## Exercise instructions:
Copy exactly the lines from the one containing "Next came A50Y/K99V." through the last line of the records below, both included, and leave out the pictures.

-*-

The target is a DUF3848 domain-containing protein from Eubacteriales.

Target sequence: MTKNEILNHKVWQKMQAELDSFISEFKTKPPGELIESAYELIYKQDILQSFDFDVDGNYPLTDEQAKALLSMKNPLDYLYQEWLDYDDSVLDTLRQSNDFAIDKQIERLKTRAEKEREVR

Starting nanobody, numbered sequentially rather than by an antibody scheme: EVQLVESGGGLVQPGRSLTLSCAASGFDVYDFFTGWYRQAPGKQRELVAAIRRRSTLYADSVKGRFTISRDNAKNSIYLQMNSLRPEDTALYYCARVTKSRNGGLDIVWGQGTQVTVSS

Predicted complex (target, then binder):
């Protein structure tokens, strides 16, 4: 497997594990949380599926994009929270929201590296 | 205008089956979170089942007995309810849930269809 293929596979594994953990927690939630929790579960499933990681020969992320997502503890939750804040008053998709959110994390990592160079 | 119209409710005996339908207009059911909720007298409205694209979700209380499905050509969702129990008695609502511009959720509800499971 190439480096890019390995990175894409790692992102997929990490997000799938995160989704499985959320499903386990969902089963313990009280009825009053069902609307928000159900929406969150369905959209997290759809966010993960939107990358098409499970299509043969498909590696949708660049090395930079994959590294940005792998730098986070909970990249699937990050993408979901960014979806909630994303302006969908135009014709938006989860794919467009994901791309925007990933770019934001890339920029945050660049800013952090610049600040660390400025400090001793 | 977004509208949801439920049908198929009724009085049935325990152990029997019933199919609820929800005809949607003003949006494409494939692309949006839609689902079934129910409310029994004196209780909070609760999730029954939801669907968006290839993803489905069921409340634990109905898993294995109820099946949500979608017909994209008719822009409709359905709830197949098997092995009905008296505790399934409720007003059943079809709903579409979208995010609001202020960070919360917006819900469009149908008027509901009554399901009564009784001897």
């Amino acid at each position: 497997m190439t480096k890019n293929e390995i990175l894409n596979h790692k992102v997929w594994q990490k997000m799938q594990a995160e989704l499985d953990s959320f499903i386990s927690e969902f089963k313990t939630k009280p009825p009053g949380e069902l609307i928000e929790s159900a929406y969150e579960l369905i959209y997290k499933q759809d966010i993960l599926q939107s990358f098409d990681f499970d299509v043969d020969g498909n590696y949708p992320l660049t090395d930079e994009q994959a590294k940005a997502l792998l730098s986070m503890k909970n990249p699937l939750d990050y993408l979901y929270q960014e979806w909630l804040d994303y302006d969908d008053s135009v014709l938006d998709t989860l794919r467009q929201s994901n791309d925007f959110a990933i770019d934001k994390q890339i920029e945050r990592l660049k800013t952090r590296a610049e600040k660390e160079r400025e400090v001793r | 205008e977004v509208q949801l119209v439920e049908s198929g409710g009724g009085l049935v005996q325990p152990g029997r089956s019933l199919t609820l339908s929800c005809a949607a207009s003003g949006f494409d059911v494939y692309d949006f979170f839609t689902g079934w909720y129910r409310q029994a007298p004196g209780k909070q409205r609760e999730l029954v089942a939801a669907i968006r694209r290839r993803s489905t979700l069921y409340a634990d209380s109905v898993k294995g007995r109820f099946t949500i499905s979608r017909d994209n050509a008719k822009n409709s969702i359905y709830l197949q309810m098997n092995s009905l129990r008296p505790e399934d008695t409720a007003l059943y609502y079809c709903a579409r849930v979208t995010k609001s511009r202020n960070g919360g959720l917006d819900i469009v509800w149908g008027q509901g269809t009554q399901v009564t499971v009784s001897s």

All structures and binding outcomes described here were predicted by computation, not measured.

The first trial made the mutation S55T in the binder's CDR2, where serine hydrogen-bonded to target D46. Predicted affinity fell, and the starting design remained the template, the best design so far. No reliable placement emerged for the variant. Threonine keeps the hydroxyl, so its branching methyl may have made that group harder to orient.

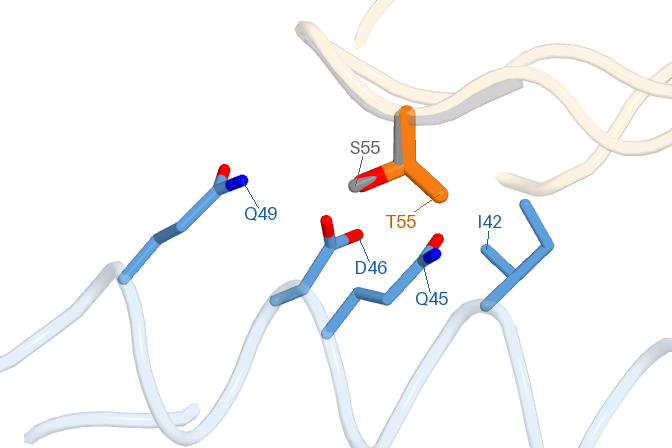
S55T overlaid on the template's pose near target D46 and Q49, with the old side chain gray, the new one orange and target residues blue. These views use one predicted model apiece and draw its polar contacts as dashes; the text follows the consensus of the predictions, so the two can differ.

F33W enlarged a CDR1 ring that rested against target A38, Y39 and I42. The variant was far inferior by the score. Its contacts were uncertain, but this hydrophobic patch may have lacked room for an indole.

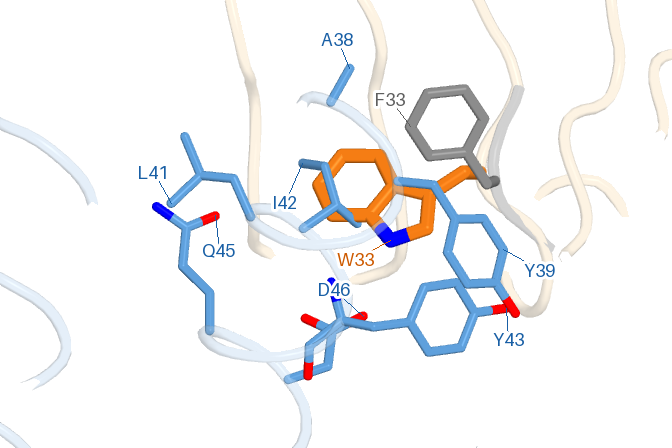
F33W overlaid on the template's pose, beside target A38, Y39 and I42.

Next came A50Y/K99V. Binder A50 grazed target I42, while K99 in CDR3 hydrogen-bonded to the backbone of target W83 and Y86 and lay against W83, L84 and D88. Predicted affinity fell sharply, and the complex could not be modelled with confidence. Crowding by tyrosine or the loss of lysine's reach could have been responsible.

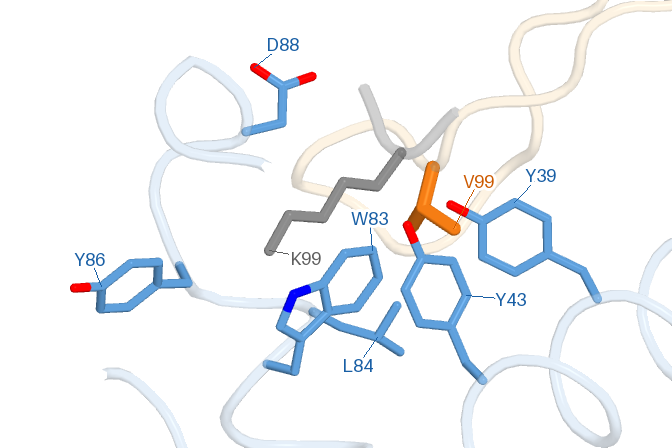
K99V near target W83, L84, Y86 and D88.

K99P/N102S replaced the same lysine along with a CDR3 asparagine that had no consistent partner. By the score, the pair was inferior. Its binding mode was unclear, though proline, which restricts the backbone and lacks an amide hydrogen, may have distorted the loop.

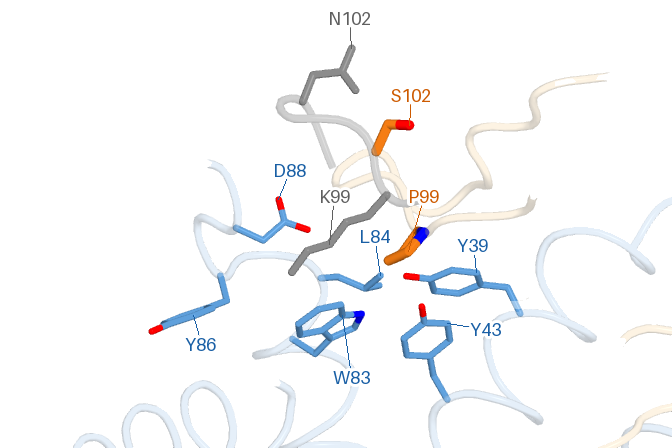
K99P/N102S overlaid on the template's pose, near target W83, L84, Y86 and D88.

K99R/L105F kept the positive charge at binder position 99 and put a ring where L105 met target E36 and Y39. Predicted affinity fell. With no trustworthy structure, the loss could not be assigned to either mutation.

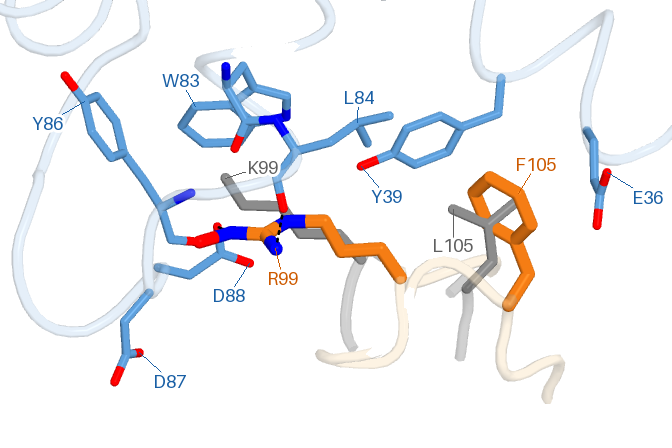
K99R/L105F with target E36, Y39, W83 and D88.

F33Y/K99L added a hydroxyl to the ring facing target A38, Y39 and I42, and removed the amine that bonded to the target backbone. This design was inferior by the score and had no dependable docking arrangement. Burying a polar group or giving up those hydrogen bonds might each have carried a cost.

-*-

## Result of this exercise:
Next came A50Y/K99V. Binder A50 grazed target I42, while K99 in CDR3 hydrogen-bonded to the backbone of target W83 and Y86 and lay against W83, L84 and D88. Predicted affinity fell sharply, and the complex could not be modelled with confidence. Crowding by tyrosine or the loss of lysine's reach could have been responsible.

K99V near target W83, L84, Y86 and D88.

K99P/N102S replaced the same lysine along with a CDR3 asparagine that had no consistent partner. By the score, the pair was inferior. Its binding mode was unclear, though proline, which restricts the backbone and lacks an amide hydrogen, may have distorted the loop.

K99P/N102S overlaid on the template's pose, near target W83, L84, Y86 and D88.

K99R/L105F kept the positive charge at binder position 99 and put a ring where L105 met target E36 and Y39. Predicted affinity fell. With no trustworthy structure, the loss could not be assigned to either mutation.

K99R/L105F with target E36, Y39, W83 and D88.

F33Y/K99L added a hydroxyl to the ring facing target A38, Y39 and I42, and removed the amine that bonded to the target backbone. This design was inferior by the score and had no dependable docking arrangement. Burying a polar group or giving up those hydrogen bonds might each have carried a cost.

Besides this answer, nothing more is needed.